# Data supplied
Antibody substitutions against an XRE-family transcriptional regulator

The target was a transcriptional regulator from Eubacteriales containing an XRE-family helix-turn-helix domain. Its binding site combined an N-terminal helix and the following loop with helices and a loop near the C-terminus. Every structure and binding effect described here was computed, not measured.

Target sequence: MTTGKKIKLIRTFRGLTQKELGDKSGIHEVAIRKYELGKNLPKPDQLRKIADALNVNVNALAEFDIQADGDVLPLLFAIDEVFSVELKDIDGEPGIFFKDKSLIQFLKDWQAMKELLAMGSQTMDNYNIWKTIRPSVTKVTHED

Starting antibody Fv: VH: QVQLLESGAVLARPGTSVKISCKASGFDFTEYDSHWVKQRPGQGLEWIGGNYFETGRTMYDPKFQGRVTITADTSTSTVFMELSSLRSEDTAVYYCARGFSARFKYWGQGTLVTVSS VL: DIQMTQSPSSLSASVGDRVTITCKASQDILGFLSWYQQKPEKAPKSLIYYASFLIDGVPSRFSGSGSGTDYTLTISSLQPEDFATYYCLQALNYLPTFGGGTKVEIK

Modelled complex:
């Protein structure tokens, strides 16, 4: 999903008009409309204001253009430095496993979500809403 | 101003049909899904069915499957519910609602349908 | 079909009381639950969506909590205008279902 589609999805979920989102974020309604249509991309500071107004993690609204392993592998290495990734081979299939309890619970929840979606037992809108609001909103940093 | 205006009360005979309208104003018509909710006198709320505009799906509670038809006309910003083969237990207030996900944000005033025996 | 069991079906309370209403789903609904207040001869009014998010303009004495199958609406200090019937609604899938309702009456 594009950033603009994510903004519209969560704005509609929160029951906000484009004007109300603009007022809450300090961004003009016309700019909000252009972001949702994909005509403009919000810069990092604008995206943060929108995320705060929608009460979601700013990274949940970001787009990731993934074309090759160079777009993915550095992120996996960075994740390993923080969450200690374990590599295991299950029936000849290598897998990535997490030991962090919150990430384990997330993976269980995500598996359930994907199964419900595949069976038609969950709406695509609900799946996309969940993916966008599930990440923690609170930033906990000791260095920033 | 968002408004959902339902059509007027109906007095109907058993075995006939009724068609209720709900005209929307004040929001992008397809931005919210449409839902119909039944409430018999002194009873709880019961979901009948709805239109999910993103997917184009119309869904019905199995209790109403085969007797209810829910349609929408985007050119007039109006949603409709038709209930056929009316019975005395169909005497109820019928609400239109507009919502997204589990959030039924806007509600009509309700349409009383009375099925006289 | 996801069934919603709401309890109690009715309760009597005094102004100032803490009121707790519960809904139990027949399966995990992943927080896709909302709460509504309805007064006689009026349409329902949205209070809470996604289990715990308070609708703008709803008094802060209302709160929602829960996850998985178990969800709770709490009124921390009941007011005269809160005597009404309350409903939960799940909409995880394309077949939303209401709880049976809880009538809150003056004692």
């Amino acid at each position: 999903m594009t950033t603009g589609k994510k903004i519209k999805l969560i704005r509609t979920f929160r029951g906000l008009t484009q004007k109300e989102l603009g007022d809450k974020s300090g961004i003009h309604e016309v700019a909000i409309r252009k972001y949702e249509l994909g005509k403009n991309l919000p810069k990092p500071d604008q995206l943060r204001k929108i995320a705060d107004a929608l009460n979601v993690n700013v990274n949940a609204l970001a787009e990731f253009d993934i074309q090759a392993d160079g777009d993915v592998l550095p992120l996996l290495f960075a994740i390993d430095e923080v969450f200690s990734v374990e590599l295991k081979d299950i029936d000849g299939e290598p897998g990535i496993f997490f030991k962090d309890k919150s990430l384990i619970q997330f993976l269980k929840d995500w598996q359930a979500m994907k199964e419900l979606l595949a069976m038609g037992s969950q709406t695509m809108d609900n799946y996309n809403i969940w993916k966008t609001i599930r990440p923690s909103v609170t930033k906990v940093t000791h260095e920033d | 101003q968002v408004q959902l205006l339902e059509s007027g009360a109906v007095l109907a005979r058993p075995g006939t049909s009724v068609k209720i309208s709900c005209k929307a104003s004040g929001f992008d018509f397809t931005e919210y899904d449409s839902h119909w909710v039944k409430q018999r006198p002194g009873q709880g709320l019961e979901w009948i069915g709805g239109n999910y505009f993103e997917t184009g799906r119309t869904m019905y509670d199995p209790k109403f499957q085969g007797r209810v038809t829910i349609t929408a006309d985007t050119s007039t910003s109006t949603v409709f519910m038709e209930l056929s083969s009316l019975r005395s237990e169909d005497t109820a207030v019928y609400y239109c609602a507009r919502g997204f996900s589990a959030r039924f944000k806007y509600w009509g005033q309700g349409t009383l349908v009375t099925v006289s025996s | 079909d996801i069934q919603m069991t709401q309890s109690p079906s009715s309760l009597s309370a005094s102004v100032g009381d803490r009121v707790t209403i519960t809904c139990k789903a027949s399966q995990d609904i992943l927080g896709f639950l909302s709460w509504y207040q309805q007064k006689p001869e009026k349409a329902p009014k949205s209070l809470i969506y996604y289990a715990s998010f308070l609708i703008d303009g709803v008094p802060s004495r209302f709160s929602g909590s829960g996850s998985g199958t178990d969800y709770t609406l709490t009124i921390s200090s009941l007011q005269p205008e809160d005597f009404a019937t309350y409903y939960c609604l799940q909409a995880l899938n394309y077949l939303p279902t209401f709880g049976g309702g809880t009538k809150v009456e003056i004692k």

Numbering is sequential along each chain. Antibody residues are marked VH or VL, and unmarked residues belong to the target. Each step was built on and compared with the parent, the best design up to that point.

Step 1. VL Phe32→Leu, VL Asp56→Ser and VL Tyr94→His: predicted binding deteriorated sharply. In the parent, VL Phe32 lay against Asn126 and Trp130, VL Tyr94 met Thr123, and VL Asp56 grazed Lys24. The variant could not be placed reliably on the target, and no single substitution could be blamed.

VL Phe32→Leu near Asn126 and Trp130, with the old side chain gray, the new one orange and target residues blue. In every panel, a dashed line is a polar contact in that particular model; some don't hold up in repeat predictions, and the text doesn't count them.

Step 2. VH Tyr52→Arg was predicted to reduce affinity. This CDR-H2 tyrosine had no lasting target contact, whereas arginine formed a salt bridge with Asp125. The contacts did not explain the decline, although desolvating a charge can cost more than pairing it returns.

# What is being asked
Without changing anything, quote the lines from the top of the data to the line that contains "The target was", including that line.

# Result of the exercise
Antibody substitutions against an XRE-family transcriptional regulator

The target was a transcriptional regulator from Eubacteriales containing an XRE-family helix-turn-helix domain. Its binding site combined an N-terminal helix and the following loop with helices and a loop near the C-terminus. Every structure and binding effect described here was computed, not measured.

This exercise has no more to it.